Activity —
Return exactly the span of lines in the following data that opens with the line containing "3. The single" and closes with the line containing "Mutation p.Gly101Tyr with". Include nothing else.

Data —
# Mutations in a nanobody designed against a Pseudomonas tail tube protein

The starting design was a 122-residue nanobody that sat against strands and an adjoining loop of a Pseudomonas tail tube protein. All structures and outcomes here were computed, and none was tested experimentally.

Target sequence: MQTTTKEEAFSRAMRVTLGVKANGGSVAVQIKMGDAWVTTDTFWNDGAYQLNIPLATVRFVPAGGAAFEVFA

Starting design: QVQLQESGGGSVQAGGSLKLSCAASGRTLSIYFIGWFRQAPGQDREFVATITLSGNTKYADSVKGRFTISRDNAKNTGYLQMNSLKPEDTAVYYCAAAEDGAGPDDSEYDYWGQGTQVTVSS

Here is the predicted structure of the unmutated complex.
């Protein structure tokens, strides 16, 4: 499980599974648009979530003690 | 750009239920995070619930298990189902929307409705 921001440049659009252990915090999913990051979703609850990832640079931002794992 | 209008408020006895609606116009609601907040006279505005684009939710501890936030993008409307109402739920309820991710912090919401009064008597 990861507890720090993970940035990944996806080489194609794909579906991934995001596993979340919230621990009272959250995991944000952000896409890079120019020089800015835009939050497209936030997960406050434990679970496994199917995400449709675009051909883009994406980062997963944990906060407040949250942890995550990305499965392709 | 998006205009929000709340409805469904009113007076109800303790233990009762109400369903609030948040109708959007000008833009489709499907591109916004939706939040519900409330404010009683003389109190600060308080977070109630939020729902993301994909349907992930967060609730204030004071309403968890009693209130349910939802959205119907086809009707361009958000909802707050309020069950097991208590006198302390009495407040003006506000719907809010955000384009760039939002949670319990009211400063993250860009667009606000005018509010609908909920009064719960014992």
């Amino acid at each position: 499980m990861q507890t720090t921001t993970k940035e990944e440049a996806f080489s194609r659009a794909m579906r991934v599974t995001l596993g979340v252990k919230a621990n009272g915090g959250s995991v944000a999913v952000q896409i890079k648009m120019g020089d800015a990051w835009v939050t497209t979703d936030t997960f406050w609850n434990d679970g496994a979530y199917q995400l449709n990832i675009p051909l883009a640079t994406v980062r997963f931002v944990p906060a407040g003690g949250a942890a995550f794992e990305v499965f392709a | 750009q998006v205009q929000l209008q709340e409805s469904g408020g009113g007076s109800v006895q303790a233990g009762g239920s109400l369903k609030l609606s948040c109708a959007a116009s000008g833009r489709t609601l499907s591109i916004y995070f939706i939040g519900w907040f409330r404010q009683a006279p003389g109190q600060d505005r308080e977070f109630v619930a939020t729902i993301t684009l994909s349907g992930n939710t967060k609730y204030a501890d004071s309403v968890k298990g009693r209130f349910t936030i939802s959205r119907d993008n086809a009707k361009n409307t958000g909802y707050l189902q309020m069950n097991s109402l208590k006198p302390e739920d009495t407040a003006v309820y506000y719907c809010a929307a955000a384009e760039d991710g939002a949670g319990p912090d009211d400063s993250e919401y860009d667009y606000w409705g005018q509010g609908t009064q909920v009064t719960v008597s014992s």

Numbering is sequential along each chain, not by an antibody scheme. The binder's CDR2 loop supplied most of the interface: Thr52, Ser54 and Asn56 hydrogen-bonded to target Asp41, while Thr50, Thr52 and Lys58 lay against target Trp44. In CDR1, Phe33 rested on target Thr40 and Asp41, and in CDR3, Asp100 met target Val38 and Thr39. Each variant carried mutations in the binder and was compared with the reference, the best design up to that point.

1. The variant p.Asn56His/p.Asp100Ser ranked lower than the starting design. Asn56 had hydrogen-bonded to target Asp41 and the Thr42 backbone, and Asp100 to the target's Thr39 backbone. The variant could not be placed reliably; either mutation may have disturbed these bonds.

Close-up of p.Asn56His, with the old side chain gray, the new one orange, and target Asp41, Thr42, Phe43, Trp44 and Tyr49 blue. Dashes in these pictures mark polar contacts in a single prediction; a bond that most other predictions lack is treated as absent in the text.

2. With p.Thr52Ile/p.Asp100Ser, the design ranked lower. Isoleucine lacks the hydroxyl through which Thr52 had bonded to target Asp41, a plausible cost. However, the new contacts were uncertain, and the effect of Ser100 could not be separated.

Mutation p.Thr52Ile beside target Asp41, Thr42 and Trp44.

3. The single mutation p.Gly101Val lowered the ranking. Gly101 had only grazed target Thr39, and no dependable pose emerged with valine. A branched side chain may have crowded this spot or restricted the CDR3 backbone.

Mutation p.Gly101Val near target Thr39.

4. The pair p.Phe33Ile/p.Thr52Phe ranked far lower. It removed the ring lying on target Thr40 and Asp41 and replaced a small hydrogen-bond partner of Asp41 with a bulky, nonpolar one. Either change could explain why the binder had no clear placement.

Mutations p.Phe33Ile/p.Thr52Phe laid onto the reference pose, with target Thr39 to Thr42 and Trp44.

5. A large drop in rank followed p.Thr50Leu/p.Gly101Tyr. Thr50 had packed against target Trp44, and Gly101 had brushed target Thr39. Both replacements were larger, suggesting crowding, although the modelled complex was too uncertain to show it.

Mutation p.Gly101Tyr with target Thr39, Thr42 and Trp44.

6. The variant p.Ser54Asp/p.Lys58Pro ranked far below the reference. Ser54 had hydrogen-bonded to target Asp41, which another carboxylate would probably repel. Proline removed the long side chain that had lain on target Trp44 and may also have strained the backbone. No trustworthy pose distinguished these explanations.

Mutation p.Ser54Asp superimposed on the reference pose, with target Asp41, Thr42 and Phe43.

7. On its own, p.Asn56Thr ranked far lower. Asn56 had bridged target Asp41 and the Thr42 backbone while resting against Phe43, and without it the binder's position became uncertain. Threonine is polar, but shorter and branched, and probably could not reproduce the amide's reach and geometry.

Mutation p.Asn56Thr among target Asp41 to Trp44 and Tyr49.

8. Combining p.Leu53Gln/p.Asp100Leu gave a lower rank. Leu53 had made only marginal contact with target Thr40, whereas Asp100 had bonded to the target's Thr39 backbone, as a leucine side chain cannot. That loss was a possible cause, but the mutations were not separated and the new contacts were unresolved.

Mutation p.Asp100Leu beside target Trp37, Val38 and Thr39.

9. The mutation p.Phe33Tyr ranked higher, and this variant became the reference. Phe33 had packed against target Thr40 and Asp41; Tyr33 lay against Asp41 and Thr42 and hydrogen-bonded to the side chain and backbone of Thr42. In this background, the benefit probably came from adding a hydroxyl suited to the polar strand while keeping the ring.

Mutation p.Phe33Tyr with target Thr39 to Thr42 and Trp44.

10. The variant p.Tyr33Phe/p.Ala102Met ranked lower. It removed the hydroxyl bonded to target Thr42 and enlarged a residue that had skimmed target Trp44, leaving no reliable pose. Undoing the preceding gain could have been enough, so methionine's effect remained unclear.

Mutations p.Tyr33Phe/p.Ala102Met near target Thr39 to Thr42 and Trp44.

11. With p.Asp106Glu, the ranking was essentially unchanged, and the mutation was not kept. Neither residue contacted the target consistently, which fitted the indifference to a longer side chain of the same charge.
==
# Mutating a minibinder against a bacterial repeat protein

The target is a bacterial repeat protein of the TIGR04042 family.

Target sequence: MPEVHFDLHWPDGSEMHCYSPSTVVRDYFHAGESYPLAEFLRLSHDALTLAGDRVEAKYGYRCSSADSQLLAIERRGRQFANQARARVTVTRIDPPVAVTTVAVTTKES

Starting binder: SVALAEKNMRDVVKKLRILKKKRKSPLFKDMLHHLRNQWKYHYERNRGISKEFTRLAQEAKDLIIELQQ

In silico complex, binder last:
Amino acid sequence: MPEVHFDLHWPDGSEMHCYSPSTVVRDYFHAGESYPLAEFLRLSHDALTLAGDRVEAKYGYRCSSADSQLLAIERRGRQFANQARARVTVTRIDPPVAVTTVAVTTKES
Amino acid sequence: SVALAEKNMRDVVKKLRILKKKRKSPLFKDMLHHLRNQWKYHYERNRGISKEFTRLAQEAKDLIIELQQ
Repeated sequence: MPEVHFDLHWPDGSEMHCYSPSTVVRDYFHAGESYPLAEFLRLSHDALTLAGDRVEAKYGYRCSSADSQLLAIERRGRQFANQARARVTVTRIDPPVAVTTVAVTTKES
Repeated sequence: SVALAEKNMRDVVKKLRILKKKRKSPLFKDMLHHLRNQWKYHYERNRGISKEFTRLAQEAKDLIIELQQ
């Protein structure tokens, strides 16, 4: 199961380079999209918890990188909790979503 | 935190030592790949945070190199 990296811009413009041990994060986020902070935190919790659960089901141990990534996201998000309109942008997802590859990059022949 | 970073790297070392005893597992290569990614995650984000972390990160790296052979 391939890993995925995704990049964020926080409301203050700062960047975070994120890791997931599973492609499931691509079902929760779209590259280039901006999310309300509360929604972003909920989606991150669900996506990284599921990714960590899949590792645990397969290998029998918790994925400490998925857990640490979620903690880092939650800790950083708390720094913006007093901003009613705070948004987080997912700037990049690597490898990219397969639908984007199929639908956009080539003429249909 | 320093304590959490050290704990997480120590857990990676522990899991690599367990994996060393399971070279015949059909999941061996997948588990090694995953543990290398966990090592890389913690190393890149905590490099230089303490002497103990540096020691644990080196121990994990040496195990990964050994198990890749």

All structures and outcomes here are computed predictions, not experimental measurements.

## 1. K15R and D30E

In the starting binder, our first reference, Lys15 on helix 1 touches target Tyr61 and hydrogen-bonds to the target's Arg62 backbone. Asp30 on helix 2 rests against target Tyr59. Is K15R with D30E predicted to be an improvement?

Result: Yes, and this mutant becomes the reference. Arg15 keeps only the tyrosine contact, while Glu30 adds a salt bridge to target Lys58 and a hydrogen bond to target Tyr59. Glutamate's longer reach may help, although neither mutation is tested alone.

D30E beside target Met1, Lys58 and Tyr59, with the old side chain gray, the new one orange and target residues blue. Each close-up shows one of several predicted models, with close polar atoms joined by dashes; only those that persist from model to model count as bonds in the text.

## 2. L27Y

Your response —
3. The single mutation p.Gly101Val lowered the ranking. Gly101 had only grazed target Thr39, and no dependable pose emerged with valine. A branched side chain may have crowded this spot or restricted the CDR3 backbone.

Mutation p.Gly101Val near target Thr39.

4. The pair p.Phe33Ile/p.Thr52Phe ranked far lower. It removed the ring lying on target Thr40 and Asp41 and replaced a small hydrogen-bond partner of Asp41 with a bulky, nonpolar one. Either change could explain why the binder had no clear placement.

Mutations p.Phe33Ile/p.Thr52Phe laid onto the reference pose, with target Thr39 to Thr42 and Trp44.

5. A large drop in rank followed p.Thr50Leu/p.Gly101Tyr. Thr50 had packed against target Trp44, and Gly101 had brushed target Thr39. Both replacements were larger, suggesting crowding, although the modelled complex was too uncertain to show it.

Mutation p.Gly101Tyr with target Thr39, Thr42 and Trp44.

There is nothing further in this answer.